Os anos 1980 assistiram a renovação do pensamento brasileiro em matéria de saúde mental. Não vimos apenas a desativação dos grandes conglomerados surgidos com a modernização dos anos 1920, como Juqueri (SP), Juliano Moreira (RJ) e Barbacena (MG), mas também o fechamento das clínicas particulares onde os maus-tratos e tortura eram regra, como a Clínica Anchieta e a Doutor Eiras (de onde vem nosso atual secretário para Saúde Mental do Ministério da Saúde).
Foi nessa época que começamos a estudar práticas alternativas e modelos substitutivos ao manicômio, entre eles o Acompanhamento Terapêutico (AT).

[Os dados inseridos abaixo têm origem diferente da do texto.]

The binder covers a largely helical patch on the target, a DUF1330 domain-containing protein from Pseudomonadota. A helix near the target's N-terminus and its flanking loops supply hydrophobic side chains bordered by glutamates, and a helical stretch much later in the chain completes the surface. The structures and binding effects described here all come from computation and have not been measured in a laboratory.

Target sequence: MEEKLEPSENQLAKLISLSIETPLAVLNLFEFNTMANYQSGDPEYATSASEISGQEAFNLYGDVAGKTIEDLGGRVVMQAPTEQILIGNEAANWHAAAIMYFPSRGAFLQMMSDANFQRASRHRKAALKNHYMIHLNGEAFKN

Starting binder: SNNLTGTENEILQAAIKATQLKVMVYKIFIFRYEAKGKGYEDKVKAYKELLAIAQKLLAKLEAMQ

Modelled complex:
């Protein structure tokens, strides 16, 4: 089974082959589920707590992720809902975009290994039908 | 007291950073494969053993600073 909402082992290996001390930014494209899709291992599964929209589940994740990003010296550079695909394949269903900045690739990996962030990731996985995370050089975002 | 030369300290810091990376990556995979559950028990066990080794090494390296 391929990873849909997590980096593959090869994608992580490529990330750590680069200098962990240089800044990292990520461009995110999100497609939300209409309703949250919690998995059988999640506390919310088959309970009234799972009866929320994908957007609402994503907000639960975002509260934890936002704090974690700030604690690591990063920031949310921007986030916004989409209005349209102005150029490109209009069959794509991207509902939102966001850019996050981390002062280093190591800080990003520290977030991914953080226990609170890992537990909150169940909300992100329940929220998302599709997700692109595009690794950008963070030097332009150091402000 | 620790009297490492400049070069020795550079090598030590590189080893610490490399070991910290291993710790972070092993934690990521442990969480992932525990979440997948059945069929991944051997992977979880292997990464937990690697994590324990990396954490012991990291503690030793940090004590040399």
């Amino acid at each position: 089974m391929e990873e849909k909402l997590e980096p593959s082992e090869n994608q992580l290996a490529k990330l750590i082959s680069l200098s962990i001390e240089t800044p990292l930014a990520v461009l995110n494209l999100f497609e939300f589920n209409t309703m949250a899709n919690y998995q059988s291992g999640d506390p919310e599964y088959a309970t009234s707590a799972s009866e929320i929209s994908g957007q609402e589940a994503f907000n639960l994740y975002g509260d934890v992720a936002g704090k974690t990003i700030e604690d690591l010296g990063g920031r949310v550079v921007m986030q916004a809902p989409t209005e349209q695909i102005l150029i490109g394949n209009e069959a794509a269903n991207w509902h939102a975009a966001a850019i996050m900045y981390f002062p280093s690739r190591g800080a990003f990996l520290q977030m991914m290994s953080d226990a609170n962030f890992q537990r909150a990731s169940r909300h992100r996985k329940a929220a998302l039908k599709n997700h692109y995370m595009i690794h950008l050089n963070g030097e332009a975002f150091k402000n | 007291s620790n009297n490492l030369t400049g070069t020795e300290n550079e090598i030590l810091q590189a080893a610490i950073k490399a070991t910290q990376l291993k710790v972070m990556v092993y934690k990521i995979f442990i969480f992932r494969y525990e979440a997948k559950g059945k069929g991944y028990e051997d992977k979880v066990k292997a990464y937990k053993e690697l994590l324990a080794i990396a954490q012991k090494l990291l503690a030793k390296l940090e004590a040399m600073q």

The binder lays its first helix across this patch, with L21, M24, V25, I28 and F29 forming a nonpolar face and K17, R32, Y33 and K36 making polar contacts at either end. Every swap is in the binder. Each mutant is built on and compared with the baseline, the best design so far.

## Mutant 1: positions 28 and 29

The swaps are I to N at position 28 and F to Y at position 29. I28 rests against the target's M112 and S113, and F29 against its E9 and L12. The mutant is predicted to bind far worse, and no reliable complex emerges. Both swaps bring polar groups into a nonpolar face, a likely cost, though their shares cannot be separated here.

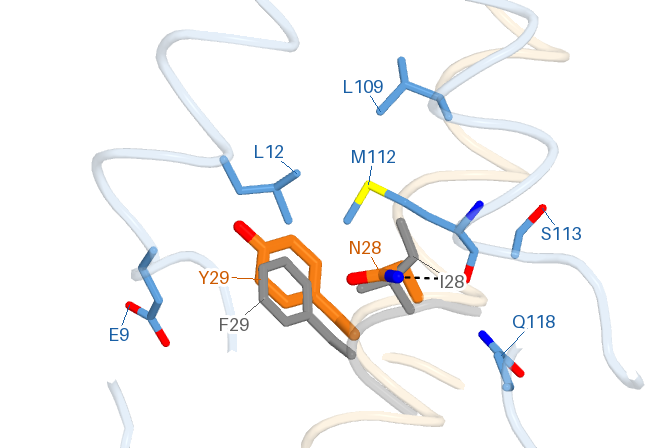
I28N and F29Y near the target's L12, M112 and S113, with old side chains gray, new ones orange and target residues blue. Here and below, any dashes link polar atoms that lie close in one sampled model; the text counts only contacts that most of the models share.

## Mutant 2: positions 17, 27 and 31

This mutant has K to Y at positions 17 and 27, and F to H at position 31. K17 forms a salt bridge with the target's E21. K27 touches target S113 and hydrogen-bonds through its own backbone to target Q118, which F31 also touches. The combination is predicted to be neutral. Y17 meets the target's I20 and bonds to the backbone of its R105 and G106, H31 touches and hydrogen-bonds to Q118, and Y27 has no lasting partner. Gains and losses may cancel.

O AT encontra sua cena clínica na rua, circulando pelos lugares públicos e acompanhando as demandas do paciente “em tempo real”. No começo eram especialmente indicados para os pacientes internados há muito tempo ou afastados do convívio com os outros e que precisavam de uma mediação, ao mesmo tempo prática e “simbólica”, para realizar operações da vida cotidiana. Depois veio o tempo em que muitos ATs eram requeridos para atender pacientes em processo de redução de dependência de drogas.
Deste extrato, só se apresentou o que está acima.